• WORK TASK: An exact transcription is needed of the lines below from the one with "V to L at position 54, near" through the one with "## E to D at position 9", with no other lines and no pictures.

[GIVEN RECORDS Boundary: Start]

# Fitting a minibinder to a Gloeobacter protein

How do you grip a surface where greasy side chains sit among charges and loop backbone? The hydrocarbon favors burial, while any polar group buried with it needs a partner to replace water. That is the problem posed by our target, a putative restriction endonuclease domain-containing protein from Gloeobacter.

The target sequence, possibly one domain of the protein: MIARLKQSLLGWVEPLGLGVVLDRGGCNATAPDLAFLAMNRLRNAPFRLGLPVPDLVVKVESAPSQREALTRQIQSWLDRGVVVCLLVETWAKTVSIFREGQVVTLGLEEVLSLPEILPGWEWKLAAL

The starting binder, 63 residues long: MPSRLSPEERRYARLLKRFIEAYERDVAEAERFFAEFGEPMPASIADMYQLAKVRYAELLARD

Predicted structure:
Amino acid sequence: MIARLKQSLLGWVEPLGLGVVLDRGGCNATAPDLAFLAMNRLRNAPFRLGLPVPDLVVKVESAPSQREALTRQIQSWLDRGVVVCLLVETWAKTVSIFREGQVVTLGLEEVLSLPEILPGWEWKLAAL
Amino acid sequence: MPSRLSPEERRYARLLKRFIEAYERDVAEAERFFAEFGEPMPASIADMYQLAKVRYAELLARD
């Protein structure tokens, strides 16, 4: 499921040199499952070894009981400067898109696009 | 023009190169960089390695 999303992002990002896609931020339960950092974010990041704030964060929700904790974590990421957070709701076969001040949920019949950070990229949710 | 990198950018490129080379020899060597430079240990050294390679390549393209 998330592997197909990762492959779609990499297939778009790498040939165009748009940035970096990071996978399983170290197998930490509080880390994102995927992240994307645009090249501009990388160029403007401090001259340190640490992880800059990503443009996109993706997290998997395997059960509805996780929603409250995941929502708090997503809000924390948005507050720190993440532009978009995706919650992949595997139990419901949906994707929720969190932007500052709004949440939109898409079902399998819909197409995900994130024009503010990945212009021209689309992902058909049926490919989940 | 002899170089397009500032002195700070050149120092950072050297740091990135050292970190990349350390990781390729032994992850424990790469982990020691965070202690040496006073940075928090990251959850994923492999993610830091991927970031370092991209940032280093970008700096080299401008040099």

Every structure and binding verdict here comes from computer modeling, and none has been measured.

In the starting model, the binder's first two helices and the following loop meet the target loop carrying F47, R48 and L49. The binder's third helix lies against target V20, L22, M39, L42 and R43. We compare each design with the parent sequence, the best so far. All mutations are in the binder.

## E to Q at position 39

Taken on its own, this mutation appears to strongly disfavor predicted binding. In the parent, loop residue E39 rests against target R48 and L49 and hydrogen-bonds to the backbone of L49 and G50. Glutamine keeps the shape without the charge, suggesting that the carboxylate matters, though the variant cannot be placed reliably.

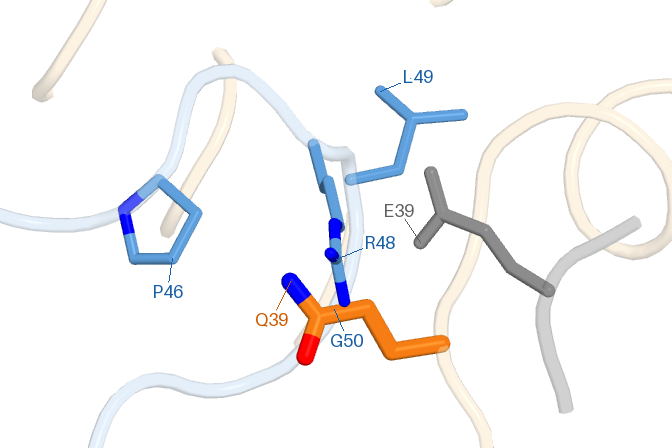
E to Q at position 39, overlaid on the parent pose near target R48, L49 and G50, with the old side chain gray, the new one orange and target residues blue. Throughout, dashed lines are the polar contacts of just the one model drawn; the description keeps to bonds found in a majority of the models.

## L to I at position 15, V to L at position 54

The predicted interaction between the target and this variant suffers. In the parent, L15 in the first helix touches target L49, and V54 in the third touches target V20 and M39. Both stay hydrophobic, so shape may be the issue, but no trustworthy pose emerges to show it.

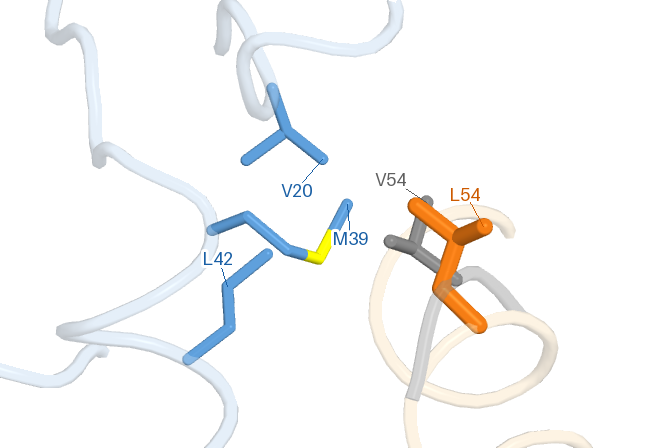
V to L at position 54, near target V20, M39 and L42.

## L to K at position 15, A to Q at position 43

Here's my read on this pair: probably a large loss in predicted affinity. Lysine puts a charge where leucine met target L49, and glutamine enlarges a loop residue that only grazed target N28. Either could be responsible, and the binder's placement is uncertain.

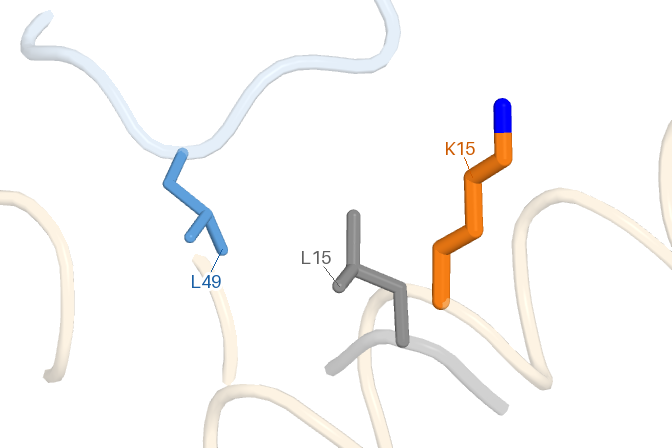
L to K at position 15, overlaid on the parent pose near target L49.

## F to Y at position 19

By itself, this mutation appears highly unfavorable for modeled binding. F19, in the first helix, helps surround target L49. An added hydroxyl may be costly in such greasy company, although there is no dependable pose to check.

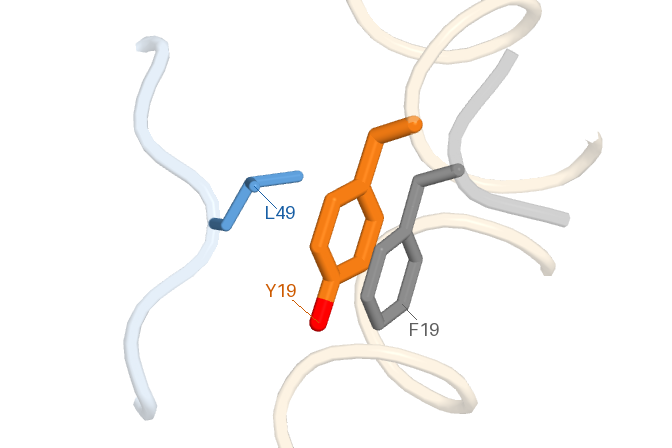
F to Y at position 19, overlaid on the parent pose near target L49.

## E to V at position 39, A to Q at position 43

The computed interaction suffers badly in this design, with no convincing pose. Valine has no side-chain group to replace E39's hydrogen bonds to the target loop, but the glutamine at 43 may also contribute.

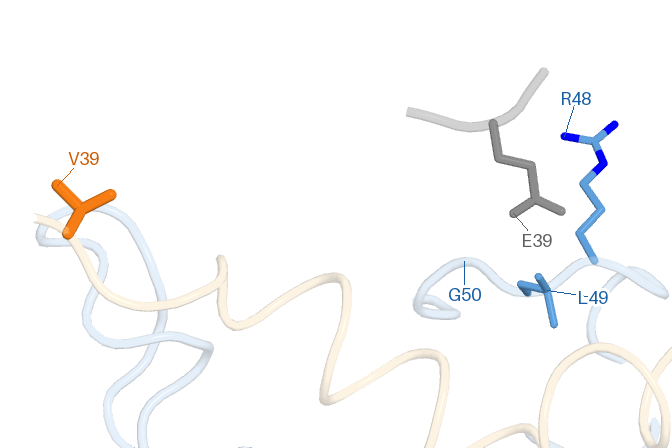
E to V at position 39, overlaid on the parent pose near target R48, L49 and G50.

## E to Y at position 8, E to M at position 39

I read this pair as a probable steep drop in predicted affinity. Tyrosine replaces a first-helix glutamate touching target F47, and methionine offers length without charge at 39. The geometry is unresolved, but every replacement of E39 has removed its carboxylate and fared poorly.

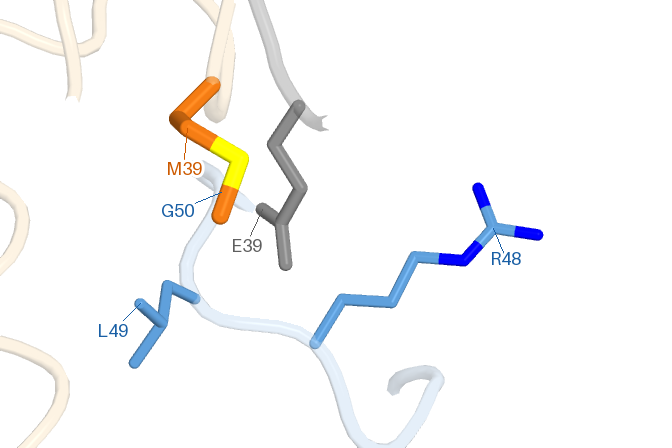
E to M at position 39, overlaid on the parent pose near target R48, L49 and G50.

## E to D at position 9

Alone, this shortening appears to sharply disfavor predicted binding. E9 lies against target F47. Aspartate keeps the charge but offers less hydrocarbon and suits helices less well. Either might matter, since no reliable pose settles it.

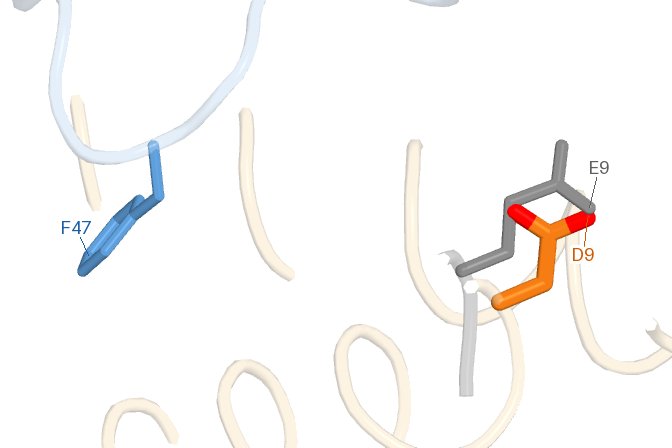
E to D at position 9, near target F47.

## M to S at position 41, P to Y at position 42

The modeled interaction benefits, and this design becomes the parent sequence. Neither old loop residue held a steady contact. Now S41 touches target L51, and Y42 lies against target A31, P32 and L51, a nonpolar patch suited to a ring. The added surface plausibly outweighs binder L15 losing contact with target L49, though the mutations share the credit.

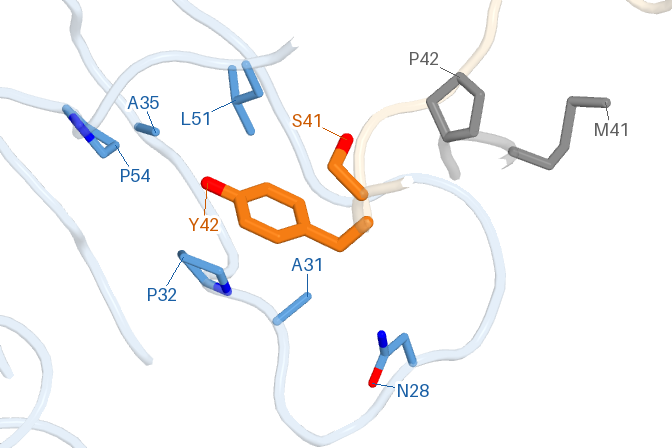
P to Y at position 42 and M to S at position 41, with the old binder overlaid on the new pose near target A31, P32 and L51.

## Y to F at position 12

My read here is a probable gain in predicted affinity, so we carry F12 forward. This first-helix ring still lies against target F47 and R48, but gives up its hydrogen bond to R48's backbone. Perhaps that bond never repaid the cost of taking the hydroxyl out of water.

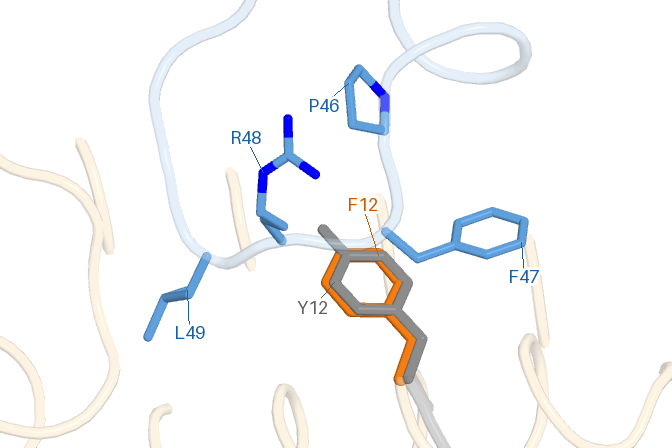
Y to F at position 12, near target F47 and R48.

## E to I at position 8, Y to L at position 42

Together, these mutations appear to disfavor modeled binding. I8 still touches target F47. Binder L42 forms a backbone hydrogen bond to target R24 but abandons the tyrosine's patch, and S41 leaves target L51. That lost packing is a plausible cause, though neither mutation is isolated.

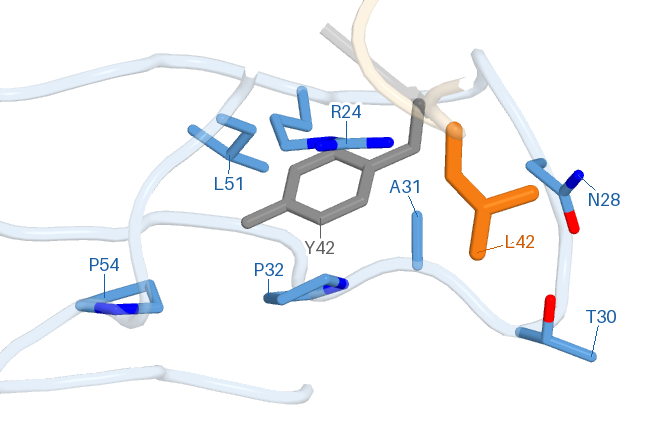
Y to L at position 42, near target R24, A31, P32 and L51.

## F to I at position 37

[GIVEN RECORDS Boundary: End]

• FINISHED TASK:
V to L at position 54, near target V20, M39 and L42.

## L to K at position 15, A to Q at position 43

Here's my read on this pair: probably a large loss in predicted affinity. Lysine puts a charge where leucine met target L49, and glutamine enlarges a loop residue that only grazed target N28. Either could be responsible, and the binder's placement is uncertain.

L to K at position 15, overlaid on the parent pose near target L49.

## F to Y at position 19

By itself, this mutation appears highly unfavorable for modeled binding. F19, in the first helix, helps surround target L49. An added hydroxyl may be costly in such greasy company, although there is no dependable pose to check.

F to Y at position 19, overlaid on the parent pose near target L49.

## E to V at position 39, A to Q at position 43

The computed interaction suffers badly in this design, with no convincing pose. Valine has no side-chain group to replace E39's hydrogen bonds to the target loop, but the glutamine at 43 may also contribute.

E to V at position 39, overlaid on the parent pose near target R48, L49 and G50.

## E to Y at position 8, E to M at position 39

I read this pair as a probable steep drop in predicted affinity. Tyrosine replaces a first-helix glutamate touching target F47, and methionine offers length without charge at 39. The geometry is unresolved, but every replacement of E39 has removed its carboxylate and fared poorly.

E to M at position 39, overlaid on the parent pose near target R48, L49 and G50.

## E to D at position 9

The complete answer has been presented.